Tuesday, May 13, 2008

Religion and Neuroscience

You know that something's happening when David Brooks writes a column about Neural Buddhism.
Over the past several years, the momentum has shifted away from hard-core materialism. The brain seems less like a cold machine. It does not operate like a computer. Instead, meaning, belief and consciousness seem to emerge mysteriously from idiosyncratic networks of neural firings. Those squishy things called emotions play a gigantic role in all forms of thinking. Love is vital to brain development.

Researchers now spend a lot of time trying to understand universal moral intuitions. Genes are not merely selfish, it appears. Instead, people seem to have deep instincts for fairness, empathy and attachment.

Scientists have more respect for elevated spiritual states. Andrew Newberg of the University of Pennsylvania has shown that transcendent experiences can actually be identified and measured in the brain (people experience a decrease in activity in the parietal lobe, which orients us in space). The mind seems to have the ability to transcend itself and merge with a larger presence that feels more real.
And this:
In their arguments with Christopher Hitchens and Richard Dawkins, the faithful have been defending the existence of God. That was the easy debate. The real challenge is going to come from people who feel the existence of the sacred, but who think that particular religions are just cultural artifacts built on top of universal human traits. It’s going to come from scientists whose beliefs overlap a bit with Buddhism.

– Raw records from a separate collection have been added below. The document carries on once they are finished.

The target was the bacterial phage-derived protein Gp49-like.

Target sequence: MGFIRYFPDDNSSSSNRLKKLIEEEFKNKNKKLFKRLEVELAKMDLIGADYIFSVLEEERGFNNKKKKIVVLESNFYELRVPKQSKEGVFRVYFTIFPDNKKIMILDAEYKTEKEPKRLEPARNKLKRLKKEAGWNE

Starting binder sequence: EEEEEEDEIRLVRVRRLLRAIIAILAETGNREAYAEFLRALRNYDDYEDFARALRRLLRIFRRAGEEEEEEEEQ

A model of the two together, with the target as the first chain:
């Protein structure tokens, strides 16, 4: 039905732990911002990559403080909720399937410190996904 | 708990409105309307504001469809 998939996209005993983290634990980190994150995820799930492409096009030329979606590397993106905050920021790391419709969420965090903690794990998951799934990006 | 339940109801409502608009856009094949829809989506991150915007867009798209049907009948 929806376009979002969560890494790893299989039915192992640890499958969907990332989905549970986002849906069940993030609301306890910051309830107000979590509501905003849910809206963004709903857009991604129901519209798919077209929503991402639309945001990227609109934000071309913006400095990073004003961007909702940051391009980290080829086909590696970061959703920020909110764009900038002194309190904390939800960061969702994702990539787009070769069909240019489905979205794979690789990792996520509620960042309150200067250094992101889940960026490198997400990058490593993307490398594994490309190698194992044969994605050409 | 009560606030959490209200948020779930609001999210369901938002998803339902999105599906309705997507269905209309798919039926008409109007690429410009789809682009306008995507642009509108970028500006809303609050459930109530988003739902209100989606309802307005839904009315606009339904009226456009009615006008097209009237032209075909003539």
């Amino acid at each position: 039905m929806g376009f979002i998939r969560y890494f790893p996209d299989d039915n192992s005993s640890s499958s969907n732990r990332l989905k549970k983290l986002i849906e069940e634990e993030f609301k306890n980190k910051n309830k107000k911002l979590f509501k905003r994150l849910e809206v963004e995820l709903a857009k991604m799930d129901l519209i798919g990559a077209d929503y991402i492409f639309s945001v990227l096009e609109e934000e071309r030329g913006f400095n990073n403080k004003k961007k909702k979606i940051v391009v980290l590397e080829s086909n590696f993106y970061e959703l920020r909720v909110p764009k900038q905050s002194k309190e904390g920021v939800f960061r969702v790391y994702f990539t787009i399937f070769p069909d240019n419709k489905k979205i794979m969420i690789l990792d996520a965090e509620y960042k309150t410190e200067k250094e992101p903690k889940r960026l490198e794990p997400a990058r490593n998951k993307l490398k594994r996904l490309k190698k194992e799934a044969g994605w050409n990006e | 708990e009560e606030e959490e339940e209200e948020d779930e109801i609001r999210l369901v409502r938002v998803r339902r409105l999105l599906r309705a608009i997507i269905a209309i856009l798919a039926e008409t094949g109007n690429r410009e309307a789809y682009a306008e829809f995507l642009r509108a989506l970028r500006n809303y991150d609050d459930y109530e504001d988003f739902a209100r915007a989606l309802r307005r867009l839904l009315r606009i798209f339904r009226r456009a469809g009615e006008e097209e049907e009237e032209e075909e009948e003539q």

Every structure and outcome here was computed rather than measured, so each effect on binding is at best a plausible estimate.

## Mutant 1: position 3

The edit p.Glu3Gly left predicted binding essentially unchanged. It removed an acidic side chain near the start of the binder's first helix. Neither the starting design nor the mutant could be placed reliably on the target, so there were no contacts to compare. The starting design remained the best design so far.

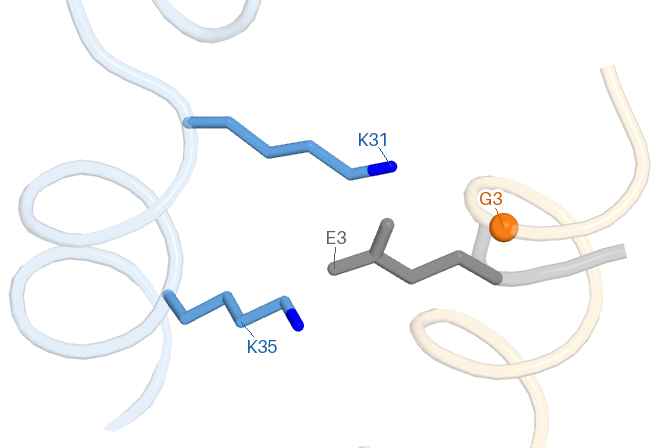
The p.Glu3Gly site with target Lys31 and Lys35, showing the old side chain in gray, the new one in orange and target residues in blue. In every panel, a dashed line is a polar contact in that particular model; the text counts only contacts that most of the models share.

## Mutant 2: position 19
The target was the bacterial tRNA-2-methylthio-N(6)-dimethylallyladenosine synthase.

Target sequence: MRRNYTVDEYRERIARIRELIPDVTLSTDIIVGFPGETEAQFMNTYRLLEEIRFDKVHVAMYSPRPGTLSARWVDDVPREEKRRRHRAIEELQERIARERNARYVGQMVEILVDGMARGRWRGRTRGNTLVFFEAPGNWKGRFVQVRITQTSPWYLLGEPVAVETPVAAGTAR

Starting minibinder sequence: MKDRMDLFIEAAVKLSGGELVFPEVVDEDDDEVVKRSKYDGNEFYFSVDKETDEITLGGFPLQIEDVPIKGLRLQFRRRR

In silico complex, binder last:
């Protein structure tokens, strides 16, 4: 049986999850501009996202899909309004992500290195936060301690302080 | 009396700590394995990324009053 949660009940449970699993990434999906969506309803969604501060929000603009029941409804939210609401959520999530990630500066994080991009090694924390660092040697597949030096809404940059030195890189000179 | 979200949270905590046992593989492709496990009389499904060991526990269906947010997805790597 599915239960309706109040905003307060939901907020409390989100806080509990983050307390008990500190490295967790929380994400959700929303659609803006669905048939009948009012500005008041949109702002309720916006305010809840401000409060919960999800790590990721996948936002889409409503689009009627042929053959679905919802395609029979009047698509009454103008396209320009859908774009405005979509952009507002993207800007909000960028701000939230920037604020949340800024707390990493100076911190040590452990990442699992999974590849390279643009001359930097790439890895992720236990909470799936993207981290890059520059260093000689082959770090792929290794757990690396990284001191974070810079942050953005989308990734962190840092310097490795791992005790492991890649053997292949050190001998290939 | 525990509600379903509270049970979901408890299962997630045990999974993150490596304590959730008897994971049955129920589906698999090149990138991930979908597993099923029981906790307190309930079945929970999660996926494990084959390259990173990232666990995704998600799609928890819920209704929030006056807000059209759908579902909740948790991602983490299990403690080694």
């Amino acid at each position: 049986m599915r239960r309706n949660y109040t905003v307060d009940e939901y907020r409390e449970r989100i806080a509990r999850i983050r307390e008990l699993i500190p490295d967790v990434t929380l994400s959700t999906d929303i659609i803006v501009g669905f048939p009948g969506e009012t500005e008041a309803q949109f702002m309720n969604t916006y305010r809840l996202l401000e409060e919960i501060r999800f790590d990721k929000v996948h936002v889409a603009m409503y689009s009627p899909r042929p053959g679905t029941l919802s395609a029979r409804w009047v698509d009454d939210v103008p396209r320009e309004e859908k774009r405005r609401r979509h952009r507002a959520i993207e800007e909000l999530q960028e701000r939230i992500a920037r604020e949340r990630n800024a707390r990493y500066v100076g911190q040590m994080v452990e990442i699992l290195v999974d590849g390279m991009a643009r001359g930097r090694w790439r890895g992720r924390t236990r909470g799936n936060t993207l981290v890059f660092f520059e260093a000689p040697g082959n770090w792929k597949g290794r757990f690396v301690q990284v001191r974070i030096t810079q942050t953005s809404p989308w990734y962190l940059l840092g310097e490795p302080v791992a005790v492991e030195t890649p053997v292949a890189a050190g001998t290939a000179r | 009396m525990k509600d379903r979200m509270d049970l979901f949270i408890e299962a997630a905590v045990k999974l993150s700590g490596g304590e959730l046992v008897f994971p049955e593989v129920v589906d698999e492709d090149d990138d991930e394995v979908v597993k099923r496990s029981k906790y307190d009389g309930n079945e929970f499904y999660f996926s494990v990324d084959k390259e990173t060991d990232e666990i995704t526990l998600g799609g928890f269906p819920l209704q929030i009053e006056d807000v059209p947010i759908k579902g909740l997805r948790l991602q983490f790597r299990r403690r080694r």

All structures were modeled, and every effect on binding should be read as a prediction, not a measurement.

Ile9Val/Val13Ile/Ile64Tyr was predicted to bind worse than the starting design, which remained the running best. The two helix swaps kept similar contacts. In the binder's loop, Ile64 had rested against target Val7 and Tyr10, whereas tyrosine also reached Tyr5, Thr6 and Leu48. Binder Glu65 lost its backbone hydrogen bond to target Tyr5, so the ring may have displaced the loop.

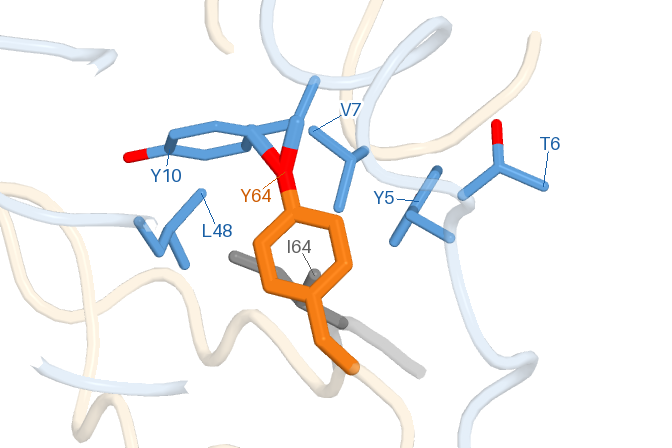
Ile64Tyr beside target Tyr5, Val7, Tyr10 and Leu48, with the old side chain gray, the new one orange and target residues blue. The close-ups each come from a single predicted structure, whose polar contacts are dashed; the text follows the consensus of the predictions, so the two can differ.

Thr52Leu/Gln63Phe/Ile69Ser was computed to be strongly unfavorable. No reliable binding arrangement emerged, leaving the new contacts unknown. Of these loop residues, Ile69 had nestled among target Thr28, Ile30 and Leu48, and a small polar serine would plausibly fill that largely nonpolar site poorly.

In unexpected ways, science and mysticism are joining hands and reinforcing each other. That’s bound to lead to new movements that emphasize self-transcendence but put little stock in divine law or revelation. Orthodox believers are going to have to defend particular doctrines and particular biblical teachings. They’re going to have to defend the idea of a personal God, and explain why specific theologies are true guides for behavior day to day. I’m not qualified to take sides, believe me. I’m just trying to anticipate which way the debate is headed. We’re in the middle of a scientific revolution. It’s going to have big cultural effects.
Half-right. It's going to have an effect on the public discourse, but things are still pretty mechanistic in the brain. The clockwork brain may have been the last of the old Laplacian concepts to die, but Brooks is trying to replace it with something mysterious and unknowable. In fact, the brain will turn out to be something pretty prosaic: a very large, non-linear pattern matching system exhibiting self-organizing complex behavior.

It's true that the neural correlates of a religious or transcendant state are beginning to be understood and have been shown to be good for you. And it's true we've found that all sorts of altruistic behavior have genetic influences that are counterintuitive if you look at simple individual well-being. But the attendant mystery is purely of the "we need to run some more experiments so we can refine our theory" sort, not any great unknowable.

That's pretty thin beer for those that need to believe in something greater than themselves. Those that need to believe in an afterlife are in even more trouble. This is not where the great accomodation between religion and science will occur. That may never happen.